■ **Work to complete**
Go to the line with "Met82→Ile, with no" in the entries below and write out every line from there through the line with "Biochemist: And Ser56→Ala alone?", exactly and without pictures.

■ **Data to use**
== == ==

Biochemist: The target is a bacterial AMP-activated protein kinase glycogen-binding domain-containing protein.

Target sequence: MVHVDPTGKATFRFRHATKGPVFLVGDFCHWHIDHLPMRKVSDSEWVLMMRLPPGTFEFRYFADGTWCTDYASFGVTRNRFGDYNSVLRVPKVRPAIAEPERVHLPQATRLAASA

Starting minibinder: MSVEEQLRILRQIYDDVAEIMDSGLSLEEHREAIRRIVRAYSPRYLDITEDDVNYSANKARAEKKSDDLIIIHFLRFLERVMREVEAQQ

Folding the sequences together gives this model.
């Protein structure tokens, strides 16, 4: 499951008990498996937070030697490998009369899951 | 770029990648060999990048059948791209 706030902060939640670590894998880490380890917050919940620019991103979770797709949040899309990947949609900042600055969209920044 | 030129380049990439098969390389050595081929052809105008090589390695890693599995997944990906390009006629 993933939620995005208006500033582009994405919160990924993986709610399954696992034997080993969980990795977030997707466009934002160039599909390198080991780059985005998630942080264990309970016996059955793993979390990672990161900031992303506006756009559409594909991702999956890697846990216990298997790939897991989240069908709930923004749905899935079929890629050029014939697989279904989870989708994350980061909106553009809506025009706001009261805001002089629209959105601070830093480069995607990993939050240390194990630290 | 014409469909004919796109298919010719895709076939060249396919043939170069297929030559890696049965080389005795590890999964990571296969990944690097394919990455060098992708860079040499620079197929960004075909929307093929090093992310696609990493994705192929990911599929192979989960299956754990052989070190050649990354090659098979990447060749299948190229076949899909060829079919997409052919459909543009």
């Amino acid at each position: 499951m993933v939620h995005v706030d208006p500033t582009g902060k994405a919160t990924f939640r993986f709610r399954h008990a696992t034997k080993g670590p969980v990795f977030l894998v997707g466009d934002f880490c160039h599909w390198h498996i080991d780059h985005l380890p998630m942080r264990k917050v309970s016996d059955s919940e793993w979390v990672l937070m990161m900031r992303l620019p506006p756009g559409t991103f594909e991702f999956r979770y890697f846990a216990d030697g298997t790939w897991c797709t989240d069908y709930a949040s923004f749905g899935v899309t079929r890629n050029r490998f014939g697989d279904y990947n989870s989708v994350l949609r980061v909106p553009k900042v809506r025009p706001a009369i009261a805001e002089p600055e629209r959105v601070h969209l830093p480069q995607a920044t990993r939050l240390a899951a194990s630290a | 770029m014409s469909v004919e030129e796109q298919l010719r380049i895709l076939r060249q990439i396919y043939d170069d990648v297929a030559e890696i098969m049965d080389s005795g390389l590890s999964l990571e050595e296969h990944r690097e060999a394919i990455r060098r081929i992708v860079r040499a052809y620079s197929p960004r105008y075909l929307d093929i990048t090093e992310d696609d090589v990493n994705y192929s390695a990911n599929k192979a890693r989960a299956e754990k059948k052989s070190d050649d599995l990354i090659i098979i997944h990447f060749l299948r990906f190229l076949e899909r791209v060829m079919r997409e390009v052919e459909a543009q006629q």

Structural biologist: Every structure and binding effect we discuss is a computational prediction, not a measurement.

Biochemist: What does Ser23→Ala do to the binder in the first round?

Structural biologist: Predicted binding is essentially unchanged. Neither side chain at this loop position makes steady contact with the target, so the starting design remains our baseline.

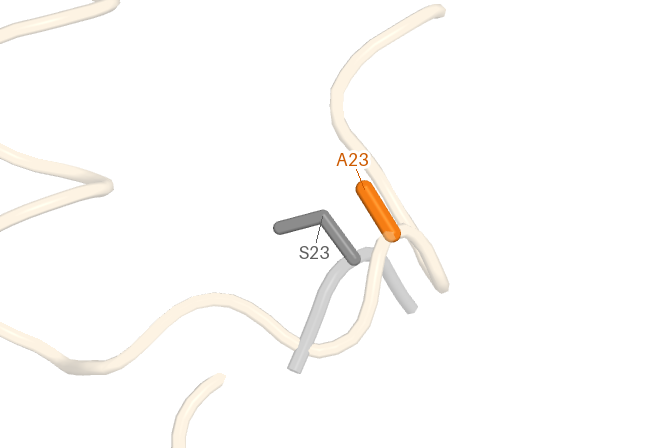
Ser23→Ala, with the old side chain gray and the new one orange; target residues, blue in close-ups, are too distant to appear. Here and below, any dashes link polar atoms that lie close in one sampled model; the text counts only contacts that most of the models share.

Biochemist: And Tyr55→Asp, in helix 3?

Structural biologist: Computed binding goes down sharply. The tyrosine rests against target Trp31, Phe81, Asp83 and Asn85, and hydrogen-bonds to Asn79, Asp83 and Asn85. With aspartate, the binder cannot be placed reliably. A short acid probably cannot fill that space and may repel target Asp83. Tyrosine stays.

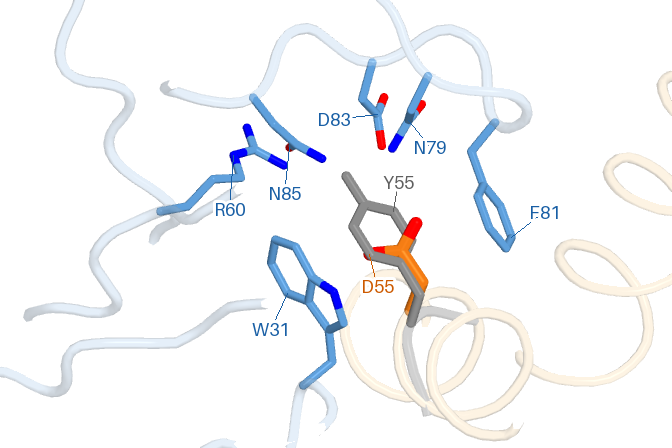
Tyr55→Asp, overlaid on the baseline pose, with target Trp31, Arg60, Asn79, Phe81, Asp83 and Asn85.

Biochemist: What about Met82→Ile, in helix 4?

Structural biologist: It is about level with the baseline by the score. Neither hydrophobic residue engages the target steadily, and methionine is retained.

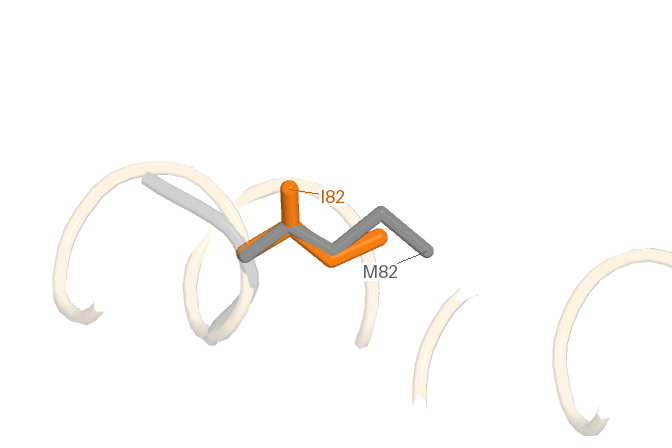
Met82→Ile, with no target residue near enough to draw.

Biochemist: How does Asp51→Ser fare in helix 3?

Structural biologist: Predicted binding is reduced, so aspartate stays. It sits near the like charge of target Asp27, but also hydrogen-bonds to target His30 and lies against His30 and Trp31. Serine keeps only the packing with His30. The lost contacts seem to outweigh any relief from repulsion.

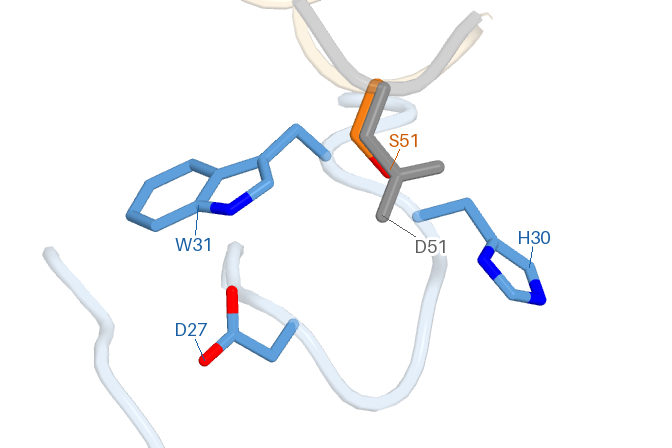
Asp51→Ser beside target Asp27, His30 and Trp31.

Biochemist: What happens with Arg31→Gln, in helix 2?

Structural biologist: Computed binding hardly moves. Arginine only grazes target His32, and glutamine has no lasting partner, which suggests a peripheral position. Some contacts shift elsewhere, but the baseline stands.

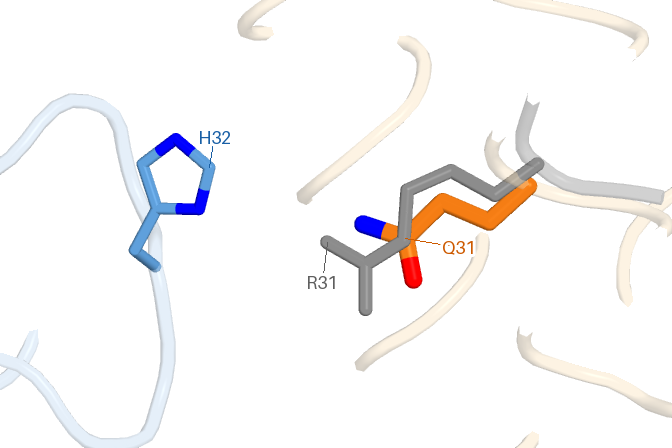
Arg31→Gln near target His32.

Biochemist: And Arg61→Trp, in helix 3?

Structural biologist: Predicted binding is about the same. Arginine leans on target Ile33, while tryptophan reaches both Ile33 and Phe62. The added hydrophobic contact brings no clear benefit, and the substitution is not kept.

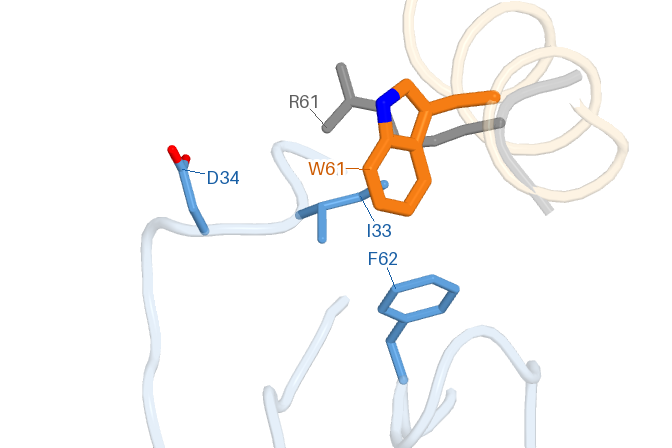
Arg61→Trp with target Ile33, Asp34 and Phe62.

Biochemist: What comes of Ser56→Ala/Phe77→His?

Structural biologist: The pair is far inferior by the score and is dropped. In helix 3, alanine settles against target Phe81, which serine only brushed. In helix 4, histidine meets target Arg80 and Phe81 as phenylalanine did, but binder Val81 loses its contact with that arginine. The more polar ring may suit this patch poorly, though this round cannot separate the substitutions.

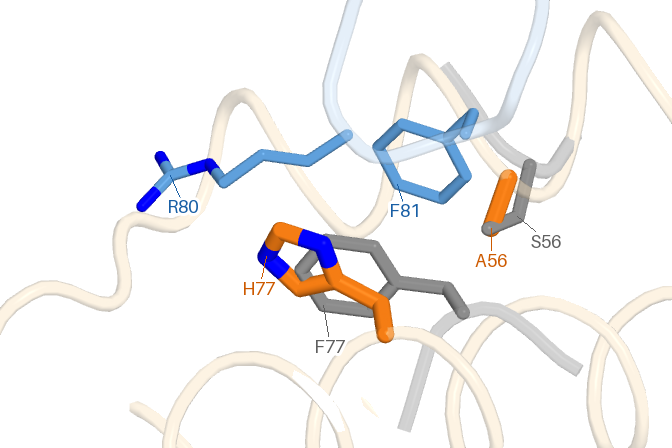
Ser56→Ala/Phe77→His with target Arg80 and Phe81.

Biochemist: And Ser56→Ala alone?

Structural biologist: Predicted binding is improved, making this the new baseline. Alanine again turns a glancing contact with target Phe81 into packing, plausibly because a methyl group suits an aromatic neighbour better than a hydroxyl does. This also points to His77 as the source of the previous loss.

== == ==

■ **Task result**
Met82→Ile, with no target residue near enough to draw.

Biochemist: How does Asp51→Ser fare in helix 3?

Structural biologist: Predicted binding is reduced, so aspartate stays. It sits near the like charge of target Asp27, but also hydrogen-bonds to target His30 and lies against His30 and Trp31. Serine keeps only the packing with His30. The lost contacts seem to outweigh any relief from repulsion.

Asp51→Ser beside target Asp27, His30 and Trp31.

Biochemist: What happens with Arg31→Gln, in helix 2?

Structural biologist: Computed binding hardly moves. Arginine only grazes target His32, and glutamine has no lasting partner, which suggests a peripheral position. Some contacts shift elsewhere, but the baseline stands.

Arg31→Gln near target His32.

Biochemist: And Arg61→Trp, in helix 3?

Structural biologist: Predicted binding is about the same. Arginine leans on target Ile33, while tryptophan reaches both Ile33 and Phe62. The added hydrophobic contact brings no clear benefit, and the substitution is not kept.

Arg61→Trp with target Ile33, Asp34 and Phe62.

Biochemist: What comes of Ser56→Ala/Phe77→His?

Structural biologist: The pair is far inferior by the score and is dropped. In helix 3, alanine settles against target Phe81, which serine only brushed. In helix 4, histidine meets target Arg80 and Phe81 as phenylalanine did, but binder Val81 loses its contact with that arginine. The more polar ring may suit this patch poorly, though this round cannot separate the substitutions.

Ser56→Ala/Phe77→His with target Arg80 and Phe81.

Biochemist: And Ser56→Ala alone?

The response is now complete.